Data items:
::::

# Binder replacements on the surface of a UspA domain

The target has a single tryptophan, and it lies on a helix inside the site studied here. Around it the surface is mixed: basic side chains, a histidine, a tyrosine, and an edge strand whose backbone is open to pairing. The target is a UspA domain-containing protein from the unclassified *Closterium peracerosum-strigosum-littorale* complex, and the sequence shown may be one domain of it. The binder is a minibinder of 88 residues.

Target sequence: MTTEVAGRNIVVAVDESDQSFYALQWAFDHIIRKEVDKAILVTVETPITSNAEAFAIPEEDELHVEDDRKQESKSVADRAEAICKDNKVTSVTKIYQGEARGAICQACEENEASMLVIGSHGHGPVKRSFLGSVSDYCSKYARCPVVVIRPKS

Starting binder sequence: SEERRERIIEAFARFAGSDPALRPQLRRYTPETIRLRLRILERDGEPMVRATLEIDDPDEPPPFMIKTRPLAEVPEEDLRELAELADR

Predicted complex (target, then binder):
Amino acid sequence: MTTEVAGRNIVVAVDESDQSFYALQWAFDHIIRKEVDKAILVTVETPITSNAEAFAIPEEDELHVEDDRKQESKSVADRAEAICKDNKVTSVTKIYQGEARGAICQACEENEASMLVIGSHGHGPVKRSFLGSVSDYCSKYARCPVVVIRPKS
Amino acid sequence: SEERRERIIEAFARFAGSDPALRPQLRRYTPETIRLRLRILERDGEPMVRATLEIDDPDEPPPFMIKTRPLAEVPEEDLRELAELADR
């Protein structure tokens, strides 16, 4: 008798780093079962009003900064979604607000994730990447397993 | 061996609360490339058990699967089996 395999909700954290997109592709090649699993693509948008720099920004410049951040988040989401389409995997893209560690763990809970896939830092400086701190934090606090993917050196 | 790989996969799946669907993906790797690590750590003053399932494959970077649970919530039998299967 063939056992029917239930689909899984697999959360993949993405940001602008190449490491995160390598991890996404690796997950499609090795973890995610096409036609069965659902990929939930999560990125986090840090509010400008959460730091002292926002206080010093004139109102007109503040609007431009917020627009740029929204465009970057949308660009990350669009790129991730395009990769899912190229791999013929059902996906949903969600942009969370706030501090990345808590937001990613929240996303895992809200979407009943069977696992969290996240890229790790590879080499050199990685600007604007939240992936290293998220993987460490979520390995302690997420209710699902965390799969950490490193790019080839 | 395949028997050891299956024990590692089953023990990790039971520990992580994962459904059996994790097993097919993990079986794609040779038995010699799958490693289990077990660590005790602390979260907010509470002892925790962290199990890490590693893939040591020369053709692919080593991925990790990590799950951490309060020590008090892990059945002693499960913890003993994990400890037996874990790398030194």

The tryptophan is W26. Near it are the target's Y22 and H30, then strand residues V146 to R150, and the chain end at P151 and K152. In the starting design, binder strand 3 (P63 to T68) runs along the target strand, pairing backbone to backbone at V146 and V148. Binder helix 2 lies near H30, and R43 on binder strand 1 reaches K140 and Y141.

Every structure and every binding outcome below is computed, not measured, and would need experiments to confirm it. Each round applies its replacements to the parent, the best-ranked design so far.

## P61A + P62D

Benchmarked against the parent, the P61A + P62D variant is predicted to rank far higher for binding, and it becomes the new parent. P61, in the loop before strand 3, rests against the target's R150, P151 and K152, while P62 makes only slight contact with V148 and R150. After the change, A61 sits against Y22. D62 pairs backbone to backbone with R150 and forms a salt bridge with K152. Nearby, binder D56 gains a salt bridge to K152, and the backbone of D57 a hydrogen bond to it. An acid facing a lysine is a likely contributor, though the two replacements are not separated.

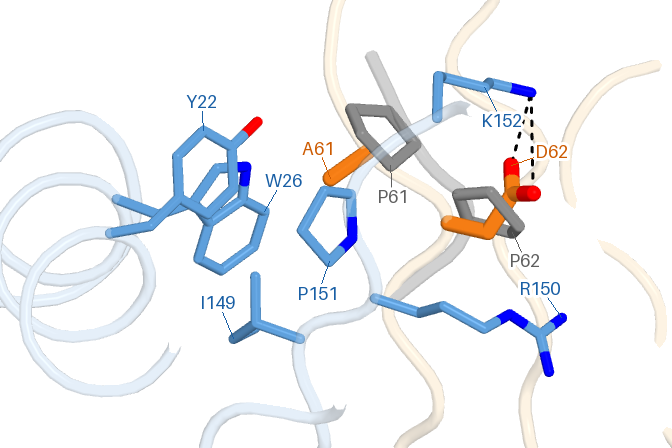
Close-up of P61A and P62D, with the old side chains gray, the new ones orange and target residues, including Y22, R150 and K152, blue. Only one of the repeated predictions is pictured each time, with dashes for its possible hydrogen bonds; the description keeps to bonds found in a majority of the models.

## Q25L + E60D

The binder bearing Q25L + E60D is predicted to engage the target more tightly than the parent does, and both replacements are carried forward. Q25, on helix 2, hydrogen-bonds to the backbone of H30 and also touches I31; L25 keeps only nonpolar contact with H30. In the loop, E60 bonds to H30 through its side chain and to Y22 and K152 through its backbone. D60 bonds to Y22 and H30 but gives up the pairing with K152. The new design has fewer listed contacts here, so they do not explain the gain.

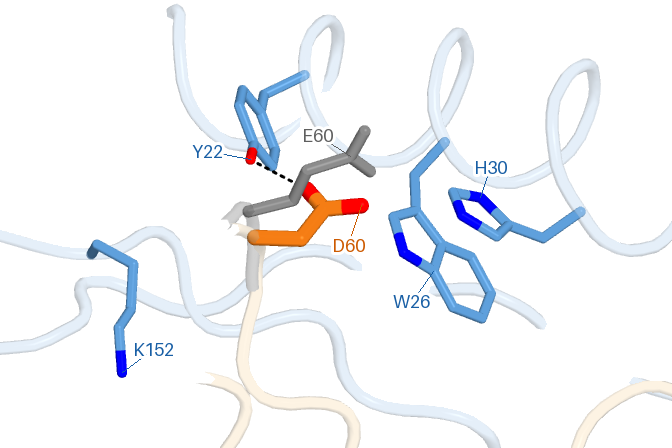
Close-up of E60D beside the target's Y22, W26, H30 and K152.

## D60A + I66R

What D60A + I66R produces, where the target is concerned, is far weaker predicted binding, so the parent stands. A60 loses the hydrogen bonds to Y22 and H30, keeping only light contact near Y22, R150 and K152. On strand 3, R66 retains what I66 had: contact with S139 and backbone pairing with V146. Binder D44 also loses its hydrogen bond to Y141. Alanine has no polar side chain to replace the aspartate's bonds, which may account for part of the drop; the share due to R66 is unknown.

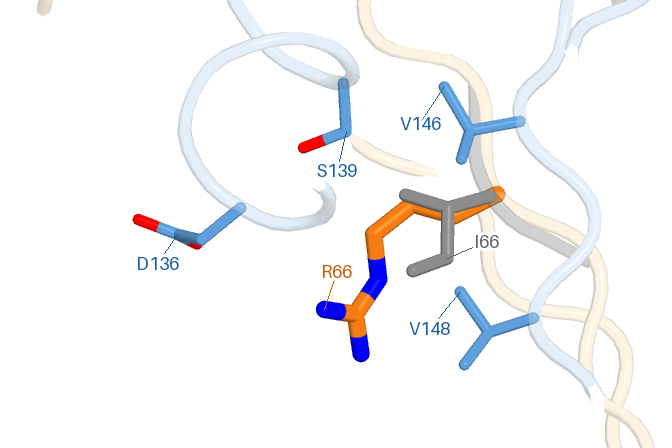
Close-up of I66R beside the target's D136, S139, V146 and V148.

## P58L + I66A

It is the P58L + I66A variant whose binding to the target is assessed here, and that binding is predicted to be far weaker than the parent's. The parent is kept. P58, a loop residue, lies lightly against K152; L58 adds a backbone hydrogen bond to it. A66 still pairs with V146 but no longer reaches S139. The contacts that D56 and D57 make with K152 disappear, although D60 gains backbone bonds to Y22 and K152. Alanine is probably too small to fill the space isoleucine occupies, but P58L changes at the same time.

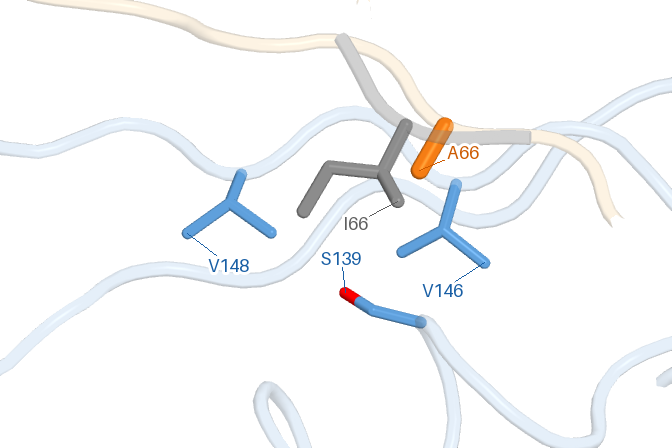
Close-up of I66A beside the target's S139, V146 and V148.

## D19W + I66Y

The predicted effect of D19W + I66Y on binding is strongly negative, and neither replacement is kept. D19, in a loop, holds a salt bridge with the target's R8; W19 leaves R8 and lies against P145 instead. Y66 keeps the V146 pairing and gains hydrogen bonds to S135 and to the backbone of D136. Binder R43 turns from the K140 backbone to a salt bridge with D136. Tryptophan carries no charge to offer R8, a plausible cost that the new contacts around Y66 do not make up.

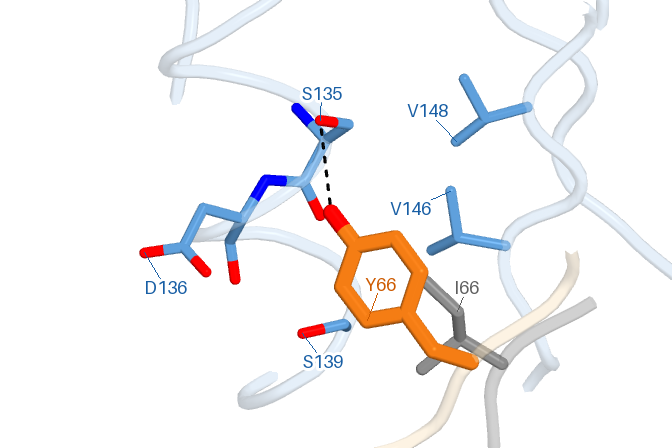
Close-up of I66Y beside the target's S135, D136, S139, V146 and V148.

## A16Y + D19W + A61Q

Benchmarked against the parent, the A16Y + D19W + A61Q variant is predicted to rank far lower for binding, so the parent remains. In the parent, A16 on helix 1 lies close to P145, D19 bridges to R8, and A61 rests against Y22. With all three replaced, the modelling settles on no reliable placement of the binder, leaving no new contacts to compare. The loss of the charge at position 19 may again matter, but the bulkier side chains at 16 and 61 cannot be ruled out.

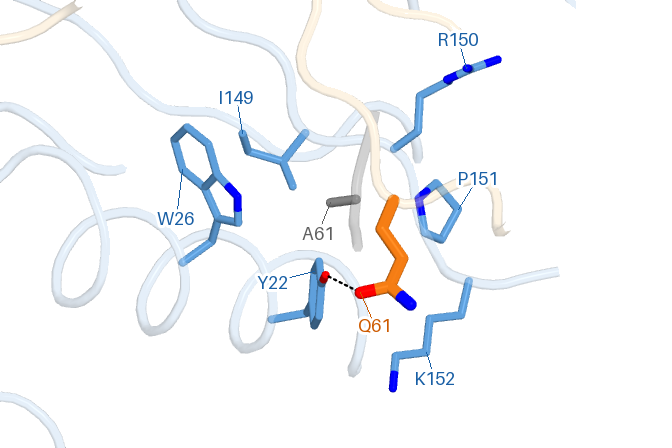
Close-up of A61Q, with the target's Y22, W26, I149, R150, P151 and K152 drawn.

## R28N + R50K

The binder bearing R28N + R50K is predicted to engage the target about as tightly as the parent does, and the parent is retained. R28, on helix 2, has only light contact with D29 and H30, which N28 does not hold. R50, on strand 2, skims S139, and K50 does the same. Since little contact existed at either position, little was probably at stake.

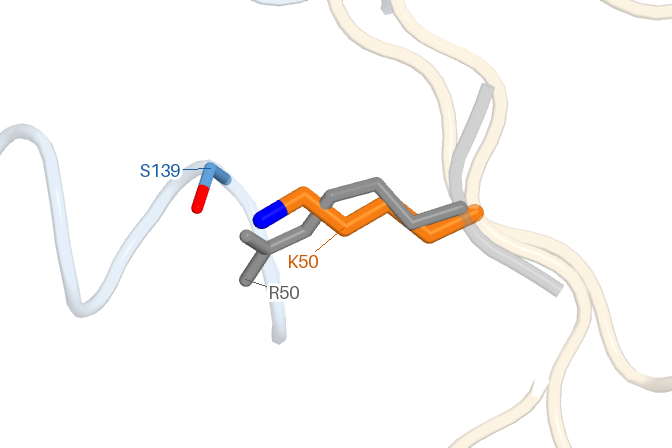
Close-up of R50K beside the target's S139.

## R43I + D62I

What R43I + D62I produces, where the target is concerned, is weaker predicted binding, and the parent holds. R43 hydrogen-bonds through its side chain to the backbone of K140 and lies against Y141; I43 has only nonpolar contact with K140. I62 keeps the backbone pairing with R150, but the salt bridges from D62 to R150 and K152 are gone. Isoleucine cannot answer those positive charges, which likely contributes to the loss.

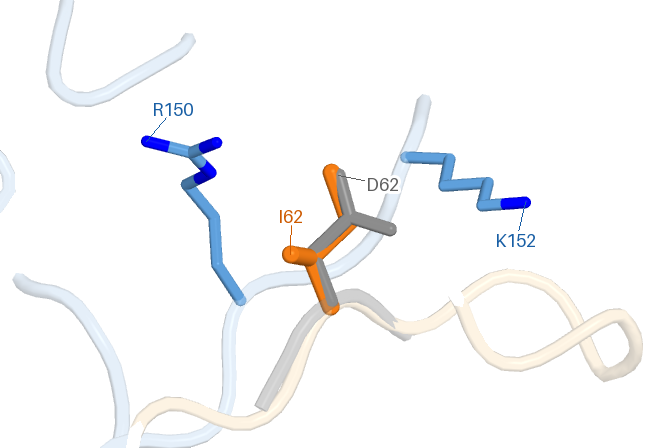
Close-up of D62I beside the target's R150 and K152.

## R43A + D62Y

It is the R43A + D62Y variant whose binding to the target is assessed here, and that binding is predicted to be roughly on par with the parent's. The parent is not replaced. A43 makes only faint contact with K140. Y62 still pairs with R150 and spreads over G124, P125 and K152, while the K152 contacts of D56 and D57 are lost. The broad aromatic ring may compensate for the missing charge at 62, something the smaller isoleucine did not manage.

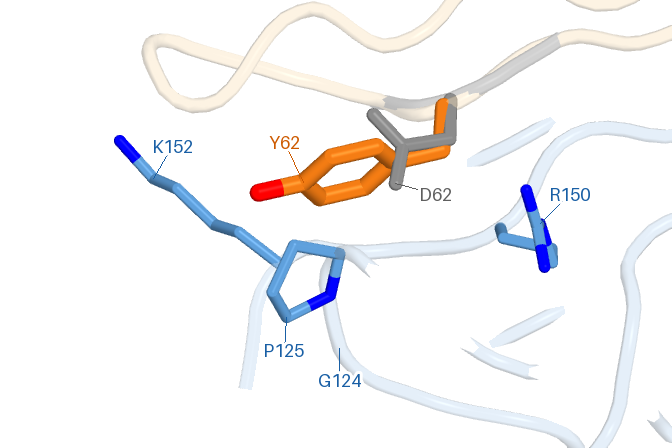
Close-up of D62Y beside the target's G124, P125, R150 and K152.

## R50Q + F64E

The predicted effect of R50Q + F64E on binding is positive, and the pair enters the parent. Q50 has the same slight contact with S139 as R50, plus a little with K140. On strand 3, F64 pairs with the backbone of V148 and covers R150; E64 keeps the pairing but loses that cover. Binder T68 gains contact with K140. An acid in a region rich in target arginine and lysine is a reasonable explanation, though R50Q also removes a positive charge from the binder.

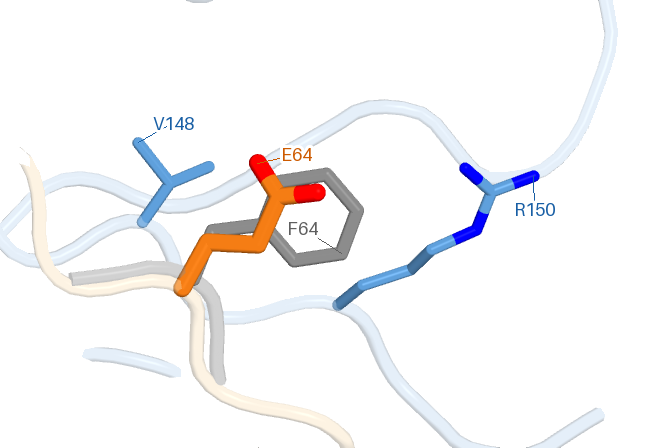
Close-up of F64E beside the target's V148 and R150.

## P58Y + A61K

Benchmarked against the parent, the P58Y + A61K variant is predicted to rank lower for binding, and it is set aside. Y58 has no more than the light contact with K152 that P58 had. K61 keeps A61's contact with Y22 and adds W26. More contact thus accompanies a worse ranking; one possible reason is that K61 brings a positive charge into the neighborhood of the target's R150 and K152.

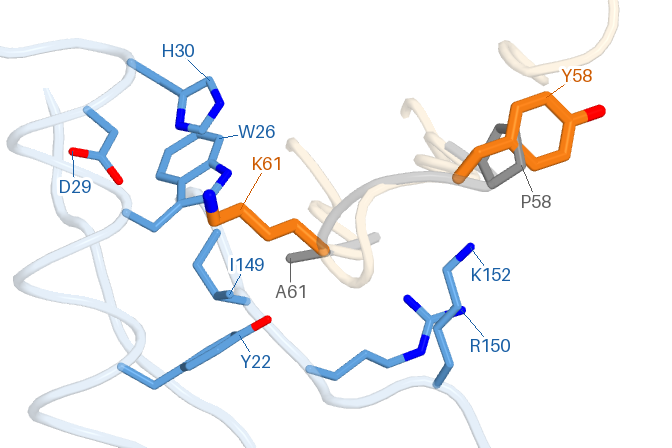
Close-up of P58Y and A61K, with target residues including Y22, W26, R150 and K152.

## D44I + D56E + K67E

::::

WHAT TO WORK ON:
If a line in the records holds the string "complex", copy it.

EXERCISE SOLUTION:
The target has a single tryptophan, and it lies on a helix inside the site studied here. Around it the surface is mixed: basic side chains, a histidine, a tyrosine, and an edge strand whose backbone is open to pairing. The target is a UspA domain-containing protein from the unclassified *Closterium peracerosum-strigosum-littorale* complex, and the sequence shown may be one domain of it. The binder is a minibinder of 88 residues.
Predicted complex (target, then binder):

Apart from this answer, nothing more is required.